THE TASK:
What is the number of lines in the entries that include the word "MRYEEYFADPENRESVEEFIVEFLRSGGLFGNASKETVKEGLEMILEMNGIVISDEDLDELAEYYLRVVRARAR"? Respond with the number only.

EXCERPTED RECORDS:
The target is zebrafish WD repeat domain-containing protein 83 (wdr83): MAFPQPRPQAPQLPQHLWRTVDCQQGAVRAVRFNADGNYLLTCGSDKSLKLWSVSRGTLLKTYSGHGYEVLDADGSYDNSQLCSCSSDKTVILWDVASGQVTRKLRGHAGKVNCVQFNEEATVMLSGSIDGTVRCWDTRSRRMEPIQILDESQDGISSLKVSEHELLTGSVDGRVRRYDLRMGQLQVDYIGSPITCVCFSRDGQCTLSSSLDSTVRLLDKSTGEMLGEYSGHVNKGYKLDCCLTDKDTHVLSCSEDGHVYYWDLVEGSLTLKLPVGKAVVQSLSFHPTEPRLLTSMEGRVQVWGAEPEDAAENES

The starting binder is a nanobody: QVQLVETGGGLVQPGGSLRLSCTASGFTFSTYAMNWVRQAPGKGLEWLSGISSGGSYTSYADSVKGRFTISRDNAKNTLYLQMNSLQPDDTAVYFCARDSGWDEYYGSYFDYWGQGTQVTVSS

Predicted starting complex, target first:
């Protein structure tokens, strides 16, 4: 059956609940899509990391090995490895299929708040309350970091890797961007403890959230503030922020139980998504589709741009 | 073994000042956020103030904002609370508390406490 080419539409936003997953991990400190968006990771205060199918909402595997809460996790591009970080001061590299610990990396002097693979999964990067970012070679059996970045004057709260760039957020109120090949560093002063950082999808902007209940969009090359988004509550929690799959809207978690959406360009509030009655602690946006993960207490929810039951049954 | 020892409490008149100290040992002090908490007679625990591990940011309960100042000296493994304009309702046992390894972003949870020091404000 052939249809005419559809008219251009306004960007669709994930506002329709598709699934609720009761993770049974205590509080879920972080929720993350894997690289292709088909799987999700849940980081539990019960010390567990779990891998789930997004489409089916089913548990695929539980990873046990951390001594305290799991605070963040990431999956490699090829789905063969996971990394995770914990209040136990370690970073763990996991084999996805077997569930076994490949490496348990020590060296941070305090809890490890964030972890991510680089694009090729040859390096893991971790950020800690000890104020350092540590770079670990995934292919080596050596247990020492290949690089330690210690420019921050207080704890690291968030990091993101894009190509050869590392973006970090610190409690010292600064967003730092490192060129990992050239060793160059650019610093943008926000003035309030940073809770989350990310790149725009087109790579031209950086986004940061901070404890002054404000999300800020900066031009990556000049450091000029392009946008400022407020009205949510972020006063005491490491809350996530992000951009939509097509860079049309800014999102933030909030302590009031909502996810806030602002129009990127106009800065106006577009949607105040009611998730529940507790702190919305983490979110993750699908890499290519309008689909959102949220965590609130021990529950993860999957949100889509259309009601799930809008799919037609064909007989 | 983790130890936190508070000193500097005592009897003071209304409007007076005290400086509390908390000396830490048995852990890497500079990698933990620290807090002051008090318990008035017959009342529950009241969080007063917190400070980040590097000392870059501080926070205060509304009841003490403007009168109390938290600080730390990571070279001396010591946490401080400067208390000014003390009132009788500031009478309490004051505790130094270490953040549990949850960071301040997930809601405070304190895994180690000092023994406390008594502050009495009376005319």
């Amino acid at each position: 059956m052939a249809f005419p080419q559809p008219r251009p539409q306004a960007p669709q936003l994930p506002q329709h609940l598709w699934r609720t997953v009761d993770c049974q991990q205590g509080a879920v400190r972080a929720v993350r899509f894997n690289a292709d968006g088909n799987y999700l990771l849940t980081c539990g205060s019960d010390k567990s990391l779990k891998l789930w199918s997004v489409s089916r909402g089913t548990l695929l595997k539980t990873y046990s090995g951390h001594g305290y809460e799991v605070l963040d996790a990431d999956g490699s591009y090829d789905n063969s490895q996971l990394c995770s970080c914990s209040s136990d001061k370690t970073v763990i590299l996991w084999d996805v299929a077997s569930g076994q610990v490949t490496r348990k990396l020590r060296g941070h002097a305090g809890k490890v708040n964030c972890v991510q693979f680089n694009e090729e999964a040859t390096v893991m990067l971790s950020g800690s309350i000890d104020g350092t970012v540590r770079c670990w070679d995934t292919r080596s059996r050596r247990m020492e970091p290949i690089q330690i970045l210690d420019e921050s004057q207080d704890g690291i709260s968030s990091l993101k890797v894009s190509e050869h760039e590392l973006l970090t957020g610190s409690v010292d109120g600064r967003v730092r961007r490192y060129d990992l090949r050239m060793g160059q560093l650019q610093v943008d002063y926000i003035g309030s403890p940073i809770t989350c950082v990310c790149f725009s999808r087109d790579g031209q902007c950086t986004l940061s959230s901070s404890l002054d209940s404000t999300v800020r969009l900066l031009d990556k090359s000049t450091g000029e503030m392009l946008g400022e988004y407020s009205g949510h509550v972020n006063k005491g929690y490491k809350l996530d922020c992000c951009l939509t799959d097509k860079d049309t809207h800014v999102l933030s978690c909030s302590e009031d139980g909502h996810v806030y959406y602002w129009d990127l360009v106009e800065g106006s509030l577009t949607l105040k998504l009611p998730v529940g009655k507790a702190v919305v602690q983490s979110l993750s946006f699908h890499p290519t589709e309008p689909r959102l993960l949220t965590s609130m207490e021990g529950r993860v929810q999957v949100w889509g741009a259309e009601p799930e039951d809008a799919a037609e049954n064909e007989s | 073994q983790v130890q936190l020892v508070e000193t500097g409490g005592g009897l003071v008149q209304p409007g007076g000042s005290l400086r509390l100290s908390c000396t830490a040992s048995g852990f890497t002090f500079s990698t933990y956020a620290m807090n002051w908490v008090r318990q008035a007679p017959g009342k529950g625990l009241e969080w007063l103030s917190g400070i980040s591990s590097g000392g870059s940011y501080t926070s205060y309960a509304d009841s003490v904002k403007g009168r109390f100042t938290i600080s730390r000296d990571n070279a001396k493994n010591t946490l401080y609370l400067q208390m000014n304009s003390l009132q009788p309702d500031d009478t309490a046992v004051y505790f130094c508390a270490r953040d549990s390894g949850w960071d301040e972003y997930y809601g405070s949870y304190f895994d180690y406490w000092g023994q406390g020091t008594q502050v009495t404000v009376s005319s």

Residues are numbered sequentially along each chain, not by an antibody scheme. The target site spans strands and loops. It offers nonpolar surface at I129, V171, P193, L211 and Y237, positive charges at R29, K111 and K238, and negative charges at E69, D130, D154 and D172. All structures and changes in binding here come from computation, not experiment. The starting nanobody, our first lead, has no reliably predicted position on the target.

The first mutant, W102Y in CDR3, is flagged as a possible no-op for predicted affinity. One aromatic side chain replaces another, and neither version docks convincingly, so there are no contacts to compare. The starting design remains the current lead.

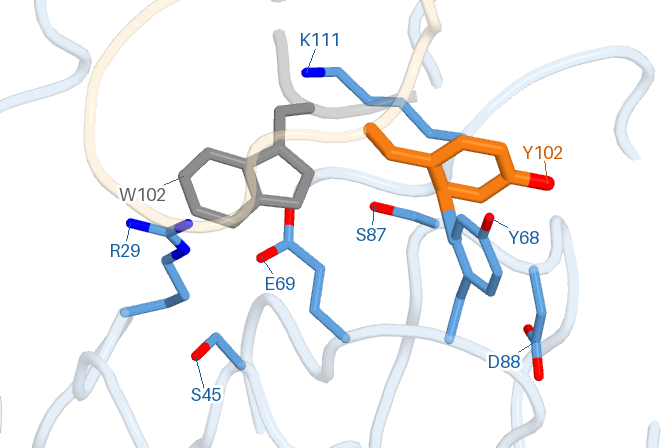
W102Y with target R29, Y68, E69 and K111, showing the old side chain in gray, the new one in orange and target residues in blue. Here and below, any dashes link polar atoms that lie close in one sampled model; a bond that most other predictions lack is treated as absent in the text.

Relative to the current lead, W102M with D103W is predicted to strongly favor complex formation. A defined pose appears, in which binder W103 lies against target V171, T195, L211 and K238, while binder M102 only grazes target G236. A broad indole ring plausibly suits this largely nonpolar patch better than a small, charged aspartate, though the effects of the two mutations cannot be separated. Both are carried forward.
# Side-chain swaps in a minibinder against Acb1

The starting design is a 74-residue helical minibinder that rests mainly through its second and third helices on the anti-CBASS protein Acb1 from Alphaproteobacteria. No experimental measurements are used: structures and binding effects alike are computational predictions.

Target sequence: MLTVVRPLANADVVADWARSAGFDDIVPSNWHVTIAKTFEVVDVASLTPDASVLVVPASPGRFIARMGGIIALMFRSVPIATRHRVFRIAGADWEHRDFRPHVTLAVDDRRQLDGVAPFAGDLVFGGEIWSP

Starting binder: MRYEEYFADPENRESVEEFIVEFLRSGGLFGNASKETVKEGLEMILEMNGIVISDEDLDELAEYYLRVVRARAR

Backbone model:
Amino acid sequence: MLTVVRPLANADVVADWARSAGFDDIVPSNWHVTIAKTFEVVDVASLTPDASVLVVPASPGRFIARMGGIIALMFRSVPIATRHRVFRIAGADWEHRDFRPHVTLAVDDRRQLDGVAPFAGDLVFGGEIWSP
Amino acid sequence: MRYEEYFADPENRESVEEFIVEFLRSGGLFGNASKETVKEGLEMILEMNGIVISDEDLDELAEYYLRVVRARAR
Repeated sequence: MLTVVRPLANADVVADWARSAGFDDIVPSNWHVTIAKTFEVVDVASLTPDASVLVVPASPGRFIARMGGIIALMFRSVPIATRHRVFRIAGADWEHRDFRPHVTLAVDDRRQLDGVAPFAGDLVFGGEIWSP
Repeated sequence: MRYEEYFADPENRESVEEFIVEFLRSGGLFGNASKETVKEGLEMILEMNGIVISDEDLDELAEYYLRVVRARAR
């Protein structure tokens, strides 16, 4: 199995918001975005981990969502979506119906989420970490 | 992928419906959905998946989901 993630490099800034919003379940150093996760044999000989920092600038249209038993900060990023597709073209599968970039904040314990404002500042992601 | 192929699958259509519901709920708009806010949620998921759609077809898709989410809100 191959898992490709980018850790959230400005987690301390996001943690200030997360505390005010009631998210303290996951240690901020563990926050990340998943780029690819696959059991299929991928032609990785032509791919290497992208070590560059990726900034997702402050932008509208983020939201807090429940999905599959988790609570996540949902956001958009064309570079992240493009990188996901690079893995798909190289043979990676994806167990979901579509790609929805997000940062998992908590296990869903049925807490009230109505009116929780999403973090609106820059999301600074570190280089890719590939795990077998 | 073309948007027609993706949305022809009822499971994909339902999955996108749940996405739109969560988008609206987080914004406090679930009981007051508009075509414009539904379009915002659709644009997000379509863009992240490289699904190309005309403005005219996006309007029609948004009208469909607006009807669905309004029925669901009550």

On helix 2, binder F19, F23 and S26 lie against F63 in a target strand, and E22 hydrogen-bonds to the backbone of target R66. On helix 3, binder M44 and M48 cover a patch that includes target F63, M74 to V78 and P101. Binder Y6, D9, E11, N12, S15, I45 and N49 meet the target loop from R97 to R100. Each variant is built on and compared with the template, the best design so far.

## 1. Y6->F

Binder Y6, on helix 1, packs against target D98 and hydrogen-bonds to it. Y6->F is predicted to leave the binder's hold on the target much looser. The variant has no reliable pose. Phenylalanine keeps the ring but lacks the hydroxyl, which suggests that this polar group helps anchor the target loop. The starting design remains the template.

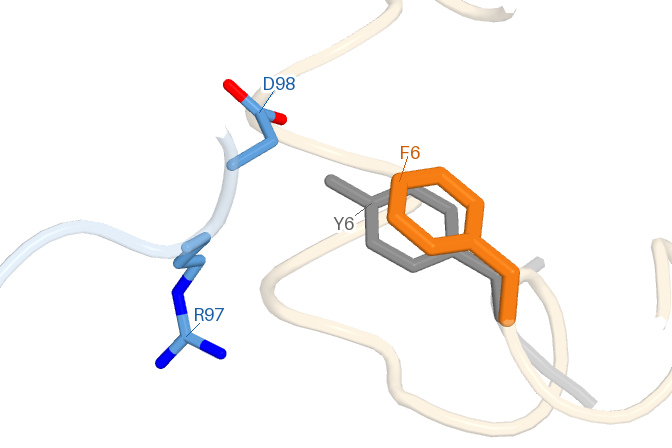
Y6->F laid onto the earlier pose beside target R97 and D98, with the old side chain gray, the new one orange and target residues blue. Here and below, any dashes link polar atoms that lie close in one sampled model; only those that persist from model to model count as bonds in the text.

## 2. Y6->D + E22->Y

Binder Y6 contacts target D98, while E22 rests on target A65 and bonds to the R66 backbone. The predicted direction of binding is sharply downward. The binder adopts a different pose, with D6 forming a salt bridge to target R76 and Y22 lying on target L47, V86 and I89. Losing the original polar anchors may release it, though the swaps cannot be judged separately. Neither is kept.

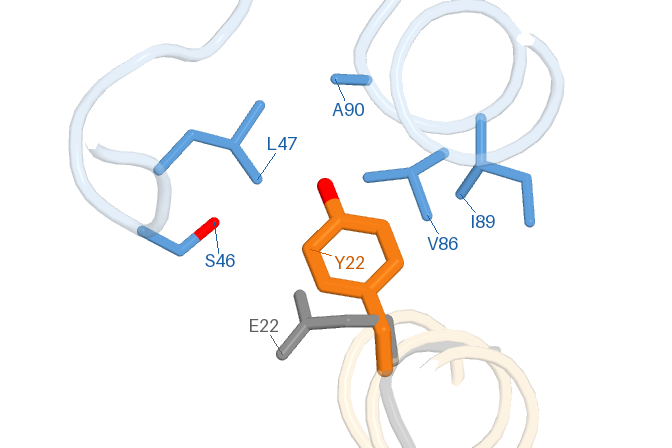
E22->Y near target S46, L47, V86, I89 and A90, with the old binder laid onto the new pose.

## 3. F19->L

EXERCISE ANSWER:
3